Collect all lines containing the word "MVTSKIFFKRLRKLRFRYGLTQNELAEIIGIKRNTYSDWENGKTEPSFENLIKLADLFEVSLDCLLGRE" from the data.
====== DATA RECORDS
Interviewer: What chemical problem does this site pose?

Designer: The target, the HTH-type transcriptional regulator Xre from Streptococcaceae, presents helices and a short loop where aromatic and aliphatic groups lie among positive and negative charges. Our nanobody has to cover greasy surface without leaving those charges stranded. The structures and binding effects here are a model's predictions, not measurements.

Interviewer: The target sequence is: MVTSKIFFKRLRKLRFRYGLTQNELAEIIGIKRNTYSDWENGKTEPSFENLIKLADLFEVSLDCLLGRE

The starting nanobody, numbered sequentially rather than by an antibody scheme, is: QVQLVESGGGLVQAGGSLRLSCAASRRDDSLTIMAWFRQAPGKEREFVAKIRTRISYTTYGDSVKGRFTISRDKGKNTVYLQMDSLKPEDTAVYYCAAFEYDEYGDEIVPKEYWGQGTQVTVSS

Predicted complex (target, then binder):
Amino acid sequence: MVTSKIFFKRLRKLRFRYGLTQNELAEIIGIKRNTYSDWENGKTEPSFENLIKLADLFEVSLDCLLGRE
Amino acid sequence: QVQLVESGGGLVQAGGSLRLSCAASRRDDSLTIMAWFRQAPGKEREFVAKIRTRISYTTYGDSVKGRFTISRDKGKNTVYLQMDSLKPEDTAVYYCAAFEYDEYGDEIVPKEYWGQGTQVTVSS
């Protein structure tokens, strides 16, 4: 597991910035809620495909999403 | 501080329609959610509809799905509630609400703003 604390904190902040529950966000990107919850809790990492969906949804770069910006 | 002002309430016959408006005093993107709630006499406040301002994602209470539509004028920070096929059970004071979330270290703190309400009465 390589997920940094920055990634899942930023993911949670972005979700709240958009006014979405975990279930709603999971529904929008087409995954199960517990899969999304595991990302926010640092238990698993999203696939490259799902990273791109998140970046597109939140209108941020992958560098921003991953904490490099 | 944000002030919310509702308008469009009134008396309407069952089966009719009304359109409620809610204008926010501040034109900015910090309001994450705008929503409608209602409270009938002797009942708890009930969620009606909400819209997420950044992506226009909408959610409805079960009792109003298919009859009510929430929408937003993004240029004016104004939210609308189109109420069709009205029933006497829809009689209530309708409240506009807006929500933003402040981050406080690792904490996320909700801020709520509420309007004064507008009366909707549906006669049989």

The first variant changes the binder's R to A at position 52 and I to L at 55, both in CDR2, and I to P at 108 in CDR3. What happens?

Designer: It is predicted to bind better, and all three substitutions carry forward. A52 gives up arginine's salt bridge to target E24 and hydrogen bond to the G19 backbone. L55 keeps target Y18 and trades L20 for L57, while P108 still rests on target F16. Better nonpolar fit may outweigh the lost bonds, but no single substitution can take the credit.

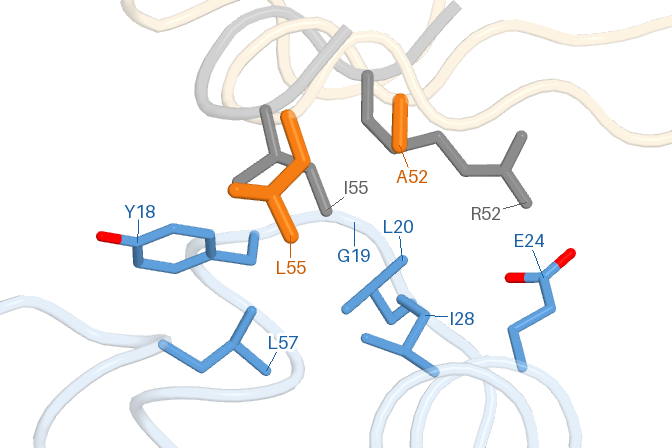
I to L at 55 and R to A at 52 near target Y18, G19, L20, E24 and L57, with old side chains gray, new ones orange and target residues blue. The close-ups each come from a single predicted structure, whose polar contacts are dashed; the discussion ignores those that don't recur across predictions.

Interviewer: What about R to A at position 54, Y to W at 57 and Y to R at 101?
============
====== DATA RECORDS
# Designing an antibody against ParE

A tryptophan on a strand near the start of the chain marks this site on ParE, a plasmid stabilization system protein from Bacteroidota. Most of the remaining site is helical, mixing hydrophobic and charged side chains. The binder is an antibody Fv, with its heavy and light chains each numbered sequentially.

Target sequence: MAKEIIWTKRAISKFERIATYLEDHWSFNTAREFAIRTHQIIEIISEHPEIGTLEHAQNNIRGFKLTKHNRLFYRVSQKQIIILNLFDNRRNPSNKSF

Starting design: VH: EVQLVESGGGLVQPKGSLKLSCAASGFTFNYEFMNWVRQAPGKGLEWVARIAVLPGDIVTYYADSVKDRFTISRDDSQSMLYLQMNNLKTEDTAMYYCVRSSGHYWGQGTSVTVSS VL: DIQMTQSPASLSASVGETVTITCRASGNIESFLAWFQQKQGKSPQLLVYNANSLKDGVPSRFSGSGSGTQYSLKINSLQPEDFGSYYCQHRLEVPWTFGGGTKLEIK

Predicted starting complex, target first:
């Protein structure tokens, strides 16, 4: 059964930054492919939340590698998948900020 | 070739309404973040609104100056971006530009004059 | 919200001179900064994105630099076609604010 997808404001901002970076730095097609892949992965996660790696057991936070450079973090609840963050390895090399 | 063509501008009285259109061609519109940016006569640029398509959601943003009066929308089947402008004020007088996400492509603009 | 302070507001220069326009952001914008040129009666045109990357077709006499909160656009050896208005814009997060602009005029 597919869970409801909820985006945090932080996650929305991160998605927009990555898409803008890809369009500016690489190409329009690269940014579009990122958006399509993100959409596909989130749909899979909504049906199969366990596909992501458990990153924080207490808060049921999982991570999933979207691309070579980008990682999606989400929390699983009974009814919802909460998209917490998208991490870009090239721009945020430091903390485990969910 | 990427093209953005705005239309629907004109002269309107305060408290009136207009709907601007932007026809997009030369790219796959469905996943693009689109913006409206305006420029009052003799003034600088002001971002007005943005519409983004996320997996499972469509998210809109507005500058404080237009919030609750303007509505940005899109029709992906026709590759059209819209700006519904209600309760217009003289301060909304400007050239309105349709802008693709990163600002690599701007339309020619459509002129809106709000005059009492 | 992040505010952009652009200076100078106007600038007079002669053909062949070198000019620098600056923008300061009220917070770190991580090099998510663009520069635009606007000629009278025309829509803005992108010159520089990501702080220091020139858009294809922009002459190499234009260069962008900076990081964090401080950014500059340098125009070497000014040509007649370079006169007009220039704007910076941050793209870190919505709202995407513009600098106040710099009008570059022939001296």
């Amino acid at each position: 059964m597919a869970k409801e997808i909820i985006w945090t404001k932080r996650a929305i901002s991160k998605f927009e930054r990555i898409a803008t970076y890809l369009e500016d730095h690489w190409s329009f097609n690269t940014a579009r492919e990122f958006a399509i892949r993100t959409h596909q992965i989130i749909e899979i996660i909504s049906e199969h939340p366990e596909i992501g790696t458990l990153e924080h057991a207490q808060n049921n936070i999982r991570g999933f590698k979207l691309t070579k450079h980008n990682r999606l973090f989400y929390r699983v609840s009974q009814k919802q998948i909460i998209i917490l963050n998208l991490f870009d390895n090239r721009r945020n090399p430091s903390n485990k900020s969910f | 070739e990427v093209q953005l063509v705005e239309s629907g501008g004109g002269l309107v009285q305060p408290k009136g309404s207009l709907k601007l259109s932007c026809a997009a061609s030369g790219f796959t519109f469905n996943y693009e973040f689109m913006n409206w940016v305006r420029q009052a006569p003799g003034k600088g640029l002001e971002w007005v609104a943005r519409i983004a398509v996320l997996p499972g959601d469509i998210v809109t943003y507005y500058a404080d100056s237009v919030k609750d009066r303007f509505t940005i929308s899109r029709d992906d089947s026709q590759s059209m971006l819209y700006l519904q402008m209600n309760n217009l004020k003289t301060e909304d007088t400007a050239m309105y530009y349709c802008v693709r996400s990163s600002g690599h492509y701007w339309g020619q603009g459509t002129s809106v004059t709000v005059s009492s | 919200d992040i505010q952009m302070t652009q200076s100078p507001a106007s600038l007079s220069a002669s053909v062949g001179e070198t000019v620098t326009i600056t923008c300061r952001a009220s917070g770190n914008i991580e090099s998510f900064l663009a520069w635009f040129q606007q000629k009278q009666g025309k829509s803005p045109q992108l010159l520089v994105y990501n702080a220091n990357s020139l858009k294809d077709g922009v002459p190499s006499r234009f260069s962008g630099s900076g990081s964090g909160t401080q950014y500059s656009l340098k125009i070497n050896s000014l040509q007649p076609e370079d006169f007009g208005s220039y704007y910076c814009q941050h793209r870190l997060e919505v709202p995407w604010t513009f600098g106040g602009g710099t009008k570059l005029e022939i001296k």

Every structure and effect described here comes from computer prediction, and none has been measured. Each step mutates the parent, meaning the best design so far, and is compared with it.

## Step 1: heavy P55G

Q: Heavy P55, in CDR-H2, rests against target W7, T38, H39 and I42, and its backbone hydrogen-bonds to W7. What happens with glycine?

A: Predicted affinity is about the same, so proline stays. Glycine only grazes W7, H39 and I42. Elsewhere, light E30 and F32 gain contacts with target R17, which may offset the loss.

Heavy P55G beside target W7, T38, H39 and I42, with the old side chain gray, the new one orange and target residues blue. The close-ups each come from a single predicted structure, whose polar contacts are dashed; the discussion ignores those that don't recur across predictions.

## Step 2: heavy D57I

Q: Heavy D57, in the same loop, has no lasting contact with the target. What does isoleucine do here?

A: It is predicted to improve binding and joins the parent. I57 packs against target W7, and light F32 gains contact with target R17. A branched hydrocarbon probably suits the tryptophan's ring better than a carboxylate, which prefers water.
============
### EXERCISE SOLUTION
Interviewer: The target sequence is: MVTSKIFFKRLRKLRFRYGLTQNELAEIIGIKRNTYSDWENGKTEPSFENLIKLADLFEVSLDCLLGRE
Amino acid sequence: MVTSKIFFKRLRKLRFRYGLTQNELAEIIGIKRNTYSDWENGKTEPSFENLIKLADLFEVSLDCLLGRE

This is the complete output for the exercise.